One of the things that we hear quite a lot when people talk about the future of energy supply in this country is the need for a ‘smart grid’ which will enable use to be made of a range of energy sources at different times. The theory goes that this will work perfectly with renewable energy. Let’s say on a given day it is very windy in Scotland and the windfarms are all producing nicely. With a smart grid, we can shut down all those nasty coal burning power stations and let the wind power us for a while and then when it dies back down, crank them back up again. But hang on, its now sunny down in the south of England, let’s take all the lovely electricity from those solar farms and use that instead! Keep the coal for another day when the sun don’t shine and the wind don’t blow.
You may be surprised to hear that this type of operation is firmly established in Britain and has been for some time. There is an HQ somewhere in Great Britain (its a secret location-I assume because of potential terrorist threats) that analyses where load is coming from and responding to it accordingly. They even keep a copy of Radio Times to hand for those infamous load spikes once Corrie or Easties has finished. They also keep a close eye on the weather forecast for the exact reasons that I’ve suggested above. This seems to be a rare example where we are actually ahead of our time and not shouting from the rooftops about it.
So you may ask, “Why are we not making more of this and putting loads more industrial scale renewable energy systems on the grid?” Well, its happening, at a faster pace than ever before.

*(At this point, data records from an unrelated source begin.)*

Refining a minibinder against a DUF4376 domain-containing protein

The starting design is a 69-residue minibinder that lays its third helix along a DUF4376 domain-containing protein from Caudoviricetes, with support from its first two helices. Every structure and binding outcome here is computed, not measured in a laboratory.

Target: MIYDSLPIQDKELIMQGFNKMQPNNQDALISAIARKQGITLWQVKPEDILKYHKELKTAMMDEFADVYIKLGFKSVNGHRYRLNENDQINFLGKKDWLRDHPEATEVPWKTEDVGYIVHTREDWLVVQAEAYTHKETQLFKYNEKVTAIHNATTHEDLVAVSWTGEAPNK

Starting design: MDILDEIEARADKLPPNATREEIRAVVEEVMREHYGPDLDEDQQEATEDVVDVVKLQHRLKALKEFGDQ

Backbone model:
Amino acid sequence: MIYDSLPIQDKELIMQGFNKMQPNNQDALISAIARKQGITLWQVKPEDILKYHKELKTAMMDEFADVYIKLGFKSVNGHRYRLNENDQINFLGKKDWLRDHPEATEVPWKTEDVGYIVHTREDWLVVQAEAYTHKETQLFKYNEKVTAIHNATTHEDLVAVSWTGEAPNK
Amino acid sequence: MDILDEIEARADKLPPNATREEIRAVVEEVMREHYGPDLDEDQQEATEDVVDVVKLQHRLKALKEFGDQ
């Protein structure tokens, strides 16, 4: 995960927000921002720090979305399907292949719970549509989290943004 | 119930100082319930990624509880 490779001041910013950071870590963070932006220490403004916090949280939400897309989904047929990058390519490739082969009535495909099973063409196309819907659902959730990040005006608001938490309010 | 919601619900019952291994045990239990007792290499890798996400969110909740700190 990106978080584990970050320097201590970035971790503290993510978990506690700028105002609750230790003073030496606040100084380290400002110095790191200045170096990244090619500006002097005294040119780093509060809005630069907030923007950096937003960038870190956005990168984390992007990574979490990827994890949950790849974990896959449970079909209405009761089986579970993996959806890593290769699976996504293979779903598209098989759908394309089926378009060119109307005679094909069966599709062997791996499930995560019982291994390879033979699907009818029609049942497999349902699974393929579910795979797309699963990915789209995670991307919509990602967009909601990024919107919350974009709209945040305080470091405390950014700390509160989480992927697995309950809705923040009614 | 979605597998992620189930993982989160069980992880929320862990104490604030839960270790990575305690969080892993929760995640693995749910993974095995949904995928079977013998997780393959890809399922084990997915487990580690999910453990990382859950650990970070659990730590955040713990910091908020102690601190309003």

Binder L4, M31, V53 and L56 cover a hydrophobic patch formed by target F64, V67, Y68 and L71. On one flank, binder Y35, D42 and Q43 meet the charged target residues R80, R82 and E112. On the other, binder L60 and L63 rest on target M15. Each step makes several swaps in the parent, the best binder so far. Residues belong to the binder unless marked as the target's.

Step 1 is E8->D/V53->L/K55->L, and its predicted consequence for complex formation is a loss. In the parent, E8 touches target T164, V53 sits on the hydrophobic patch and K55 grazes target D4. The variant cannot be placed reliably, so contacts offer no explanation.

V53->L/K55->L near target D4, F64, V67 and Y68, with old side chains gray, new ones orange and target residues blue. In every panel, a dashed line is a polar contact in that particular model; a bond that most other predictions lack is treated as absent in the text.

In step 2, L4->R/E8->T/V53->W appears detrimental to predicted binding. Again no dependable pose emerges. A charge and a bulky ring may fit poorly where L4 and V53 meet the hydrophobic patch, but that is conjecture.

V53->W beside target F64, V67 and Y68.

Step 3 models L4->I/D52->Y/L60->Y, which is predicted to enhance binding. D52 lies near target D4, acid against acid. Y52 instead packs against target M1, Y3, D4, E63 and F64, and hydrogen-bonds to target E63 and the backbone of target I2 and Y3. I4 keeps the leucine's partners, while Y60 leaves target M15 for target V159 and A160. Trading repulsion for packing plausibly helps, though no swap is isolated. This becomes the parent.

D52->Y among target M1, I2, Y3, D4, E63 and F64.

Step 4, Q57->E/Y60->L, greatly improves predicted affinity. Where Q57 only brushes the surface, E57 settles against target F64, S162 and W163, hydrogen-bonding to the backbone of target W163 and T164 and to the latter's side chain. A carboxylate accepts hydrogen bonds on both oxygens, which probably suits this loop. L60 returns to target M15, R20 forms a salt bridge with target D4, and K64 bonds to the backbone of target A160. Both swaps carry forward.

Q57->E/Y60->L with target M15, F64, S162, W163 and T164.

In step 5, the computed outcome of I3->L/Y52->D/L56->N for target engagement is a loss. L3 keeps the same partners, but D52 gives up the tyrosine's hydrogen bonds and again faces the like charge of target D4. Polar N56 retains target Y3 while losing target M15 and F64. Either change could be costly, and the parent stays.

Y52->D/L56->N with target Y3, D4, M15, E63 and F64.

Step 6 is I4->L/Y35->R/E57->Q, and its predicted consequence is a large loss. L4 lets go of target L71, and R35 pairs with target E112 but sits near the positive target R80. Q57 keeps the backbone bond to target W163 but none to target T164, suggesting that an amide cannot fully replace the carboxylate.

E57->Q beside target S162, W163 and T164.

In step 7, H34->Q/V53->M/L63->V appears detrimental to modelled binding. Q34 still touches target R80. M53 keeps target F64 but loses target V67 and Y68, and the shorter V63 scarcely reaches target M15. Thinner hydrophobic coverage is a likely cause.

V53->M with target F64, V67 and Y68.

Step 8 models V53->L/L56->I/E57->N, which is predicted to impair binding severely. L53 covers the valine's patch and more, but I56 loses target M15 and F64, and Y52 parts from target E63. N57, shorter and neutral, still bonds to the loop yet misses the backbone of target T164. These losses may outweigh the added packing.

But it is worth putting a little note of caution. As you know, I am a convinced renewable energy guy and have thrown my lot in with this, but I would like to exporess a note of sympathy with my esteemed associated from the nation’s DNOs. What’s a DNO? They are Distribution Network Operators and they are responsible for the supply of your electricity and maintaining the mains network from which this comes. They are the people responsible for deciding what should and shouldn’t be allowed to put electricity onto the grid. They are cautious and rightly so. If electricity generation sources are connected up willy-nilly it will result in black-outs, unsustainable supply and probably a few deaths by electrocution. Electricity is not something that anyone should be playing with.
I have just completed my training for testing SSEG (Small Scale Electricity Generation) under g59/2-1 electrical requirements. I mention it because I thought I knew a fair bit about electricity distribution but I now realise there is a lot I don’t know-the DNOs have a big responsibility. However, I hope that BEC and other construction companies will be able to work closely with the DNOs to make the smart grid even smarter.